=== Begin Enclosure ===

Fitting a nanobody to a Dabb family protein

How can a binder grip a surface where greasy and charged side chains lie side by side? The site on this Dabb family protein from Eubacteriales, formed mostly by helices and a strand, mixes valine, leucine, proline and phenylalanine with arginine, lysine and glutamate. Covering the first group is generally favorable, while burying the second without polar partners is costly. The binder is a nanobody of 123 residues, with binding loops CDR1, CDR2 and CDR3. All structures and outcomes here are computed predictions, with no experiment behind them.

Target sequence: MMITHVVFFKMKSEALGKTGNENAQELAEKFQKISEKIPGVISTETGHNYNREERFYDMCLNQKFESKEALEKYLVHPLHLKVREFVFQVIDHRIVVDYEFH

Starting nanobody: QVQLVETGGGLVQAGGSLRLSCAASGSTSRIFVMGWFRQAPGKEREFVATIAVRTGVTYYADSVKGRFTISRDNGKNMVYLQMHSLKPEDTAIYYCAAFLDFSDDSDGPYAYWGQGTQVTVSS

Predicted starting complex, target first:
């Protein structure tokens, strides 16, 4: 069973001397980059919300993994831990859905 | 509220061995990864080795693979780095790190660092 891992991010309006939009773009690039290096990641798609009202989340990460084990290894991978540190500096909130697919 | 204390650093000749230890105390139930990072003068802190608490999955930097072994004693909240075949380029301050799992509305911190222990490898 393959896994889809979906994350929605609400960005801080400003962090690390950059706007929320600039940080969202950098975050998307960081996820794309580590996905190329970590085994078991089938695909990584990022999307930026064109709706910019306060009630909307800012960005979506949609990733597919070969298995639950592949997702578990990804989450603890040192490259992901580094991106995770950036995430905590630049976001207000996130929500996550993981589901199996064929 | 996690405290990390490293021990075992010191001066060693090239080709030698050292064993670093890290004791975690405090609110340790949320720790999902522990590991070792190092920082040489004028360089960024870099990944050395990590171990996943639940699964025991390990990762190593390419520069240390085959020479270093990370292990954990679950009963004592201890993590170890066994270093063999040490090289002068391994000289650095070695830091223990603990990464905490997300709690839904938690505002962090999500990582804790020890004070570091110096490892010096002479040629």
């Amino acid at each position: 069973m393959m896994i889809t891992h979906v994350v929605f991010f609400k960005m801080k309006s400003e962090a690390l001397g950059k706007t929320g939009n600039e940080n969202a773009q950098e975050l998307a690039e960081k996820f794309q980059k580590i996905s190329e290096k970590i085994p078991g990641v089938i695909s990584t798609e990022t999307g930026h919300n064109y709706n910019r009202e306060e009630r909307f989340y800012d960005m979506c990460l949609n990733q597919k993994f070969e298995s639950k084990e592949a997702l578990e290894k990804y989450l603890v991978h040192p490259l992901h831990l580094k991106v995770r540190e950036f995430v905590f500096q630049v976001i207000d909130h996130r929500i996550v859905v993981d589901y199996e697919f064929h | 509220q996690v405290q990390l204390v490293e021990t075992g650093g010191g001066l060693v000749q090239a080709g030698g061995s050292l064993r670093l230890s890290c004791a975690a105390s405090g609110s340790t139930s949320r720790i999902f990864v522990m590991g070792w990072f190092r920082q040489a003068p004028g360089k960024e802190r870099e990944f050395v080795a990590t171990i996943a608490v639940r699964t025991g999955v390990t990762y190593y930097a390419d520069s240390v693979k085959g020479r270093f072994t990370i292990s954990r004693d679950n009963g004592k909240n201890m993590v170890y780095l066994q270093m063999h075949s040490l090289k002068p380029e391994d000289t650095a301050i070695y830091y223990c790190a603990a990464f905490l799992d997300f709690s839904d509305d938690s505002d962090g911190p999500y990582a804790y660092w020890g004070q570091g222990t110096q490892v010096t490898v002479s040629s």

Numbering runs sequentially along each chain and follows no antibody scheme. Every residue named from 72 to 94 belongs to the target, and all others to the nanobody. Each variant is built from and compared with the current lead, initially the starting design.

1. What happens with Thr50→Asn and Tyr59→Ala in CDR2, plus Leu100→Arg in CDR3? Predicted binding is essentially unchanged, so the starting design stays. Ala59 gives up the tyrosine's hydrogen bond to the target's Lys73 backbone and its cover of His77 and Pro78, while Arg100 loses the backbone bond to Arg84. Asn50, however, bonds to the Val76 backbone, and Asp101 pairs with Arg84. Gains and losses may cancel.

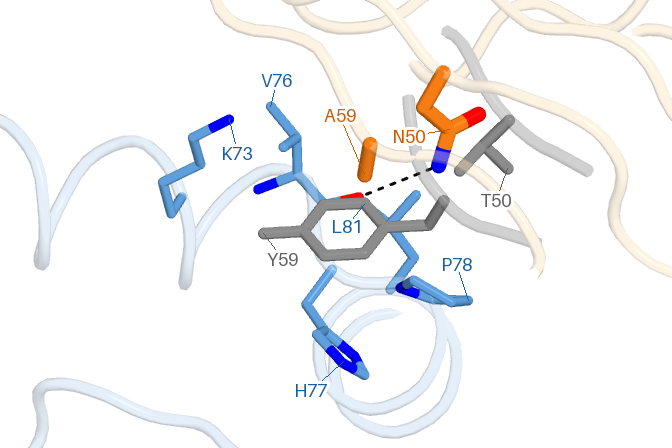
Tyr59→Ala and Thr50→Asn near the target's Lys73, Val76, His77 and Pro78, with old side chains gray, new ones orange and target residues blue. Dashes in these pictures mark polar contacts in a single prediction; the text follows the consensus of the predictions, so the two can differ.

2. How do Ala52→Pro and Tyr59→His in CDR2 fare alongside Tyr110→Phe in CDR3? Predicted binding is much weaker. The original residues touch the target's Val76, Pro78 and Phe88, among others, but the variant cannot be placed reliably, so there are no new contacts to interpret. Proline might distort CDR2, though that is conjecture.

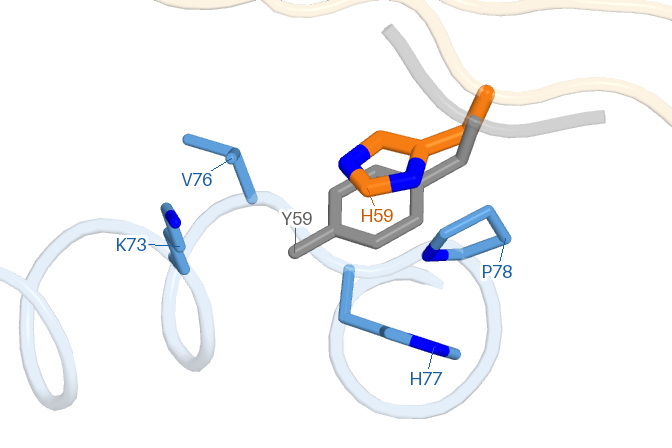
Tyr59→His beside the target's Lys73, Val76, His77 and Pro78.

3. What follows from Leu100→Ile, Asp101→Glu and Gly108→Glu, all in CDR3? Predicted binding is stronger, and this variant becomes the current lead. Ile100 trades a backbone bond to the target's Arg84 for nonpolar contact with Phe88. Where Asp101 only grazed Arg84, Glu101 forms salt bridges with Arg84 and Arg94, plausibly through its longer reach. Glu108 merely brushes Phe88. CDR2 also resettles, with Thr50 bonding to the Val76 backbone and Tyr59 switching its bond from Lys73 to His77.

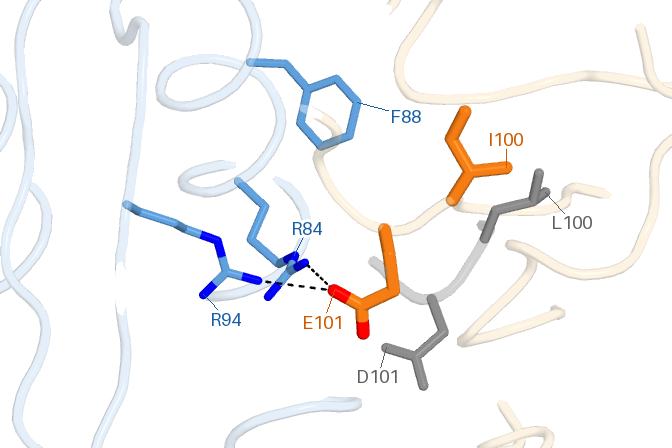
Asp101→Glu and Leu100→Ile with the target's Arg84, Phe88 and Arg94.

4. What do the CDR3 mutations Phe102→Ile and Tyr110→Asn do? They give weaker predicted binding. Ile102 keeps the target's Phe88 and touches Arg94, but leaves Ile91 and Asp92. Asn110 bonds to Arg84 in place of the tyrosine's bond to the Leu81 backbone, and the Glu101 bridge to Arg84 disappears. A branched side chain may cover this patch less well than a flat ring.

=== End Enclosure ===

Brief.
State only the number of lines above that contain the word "others".

Response for this exercise.
2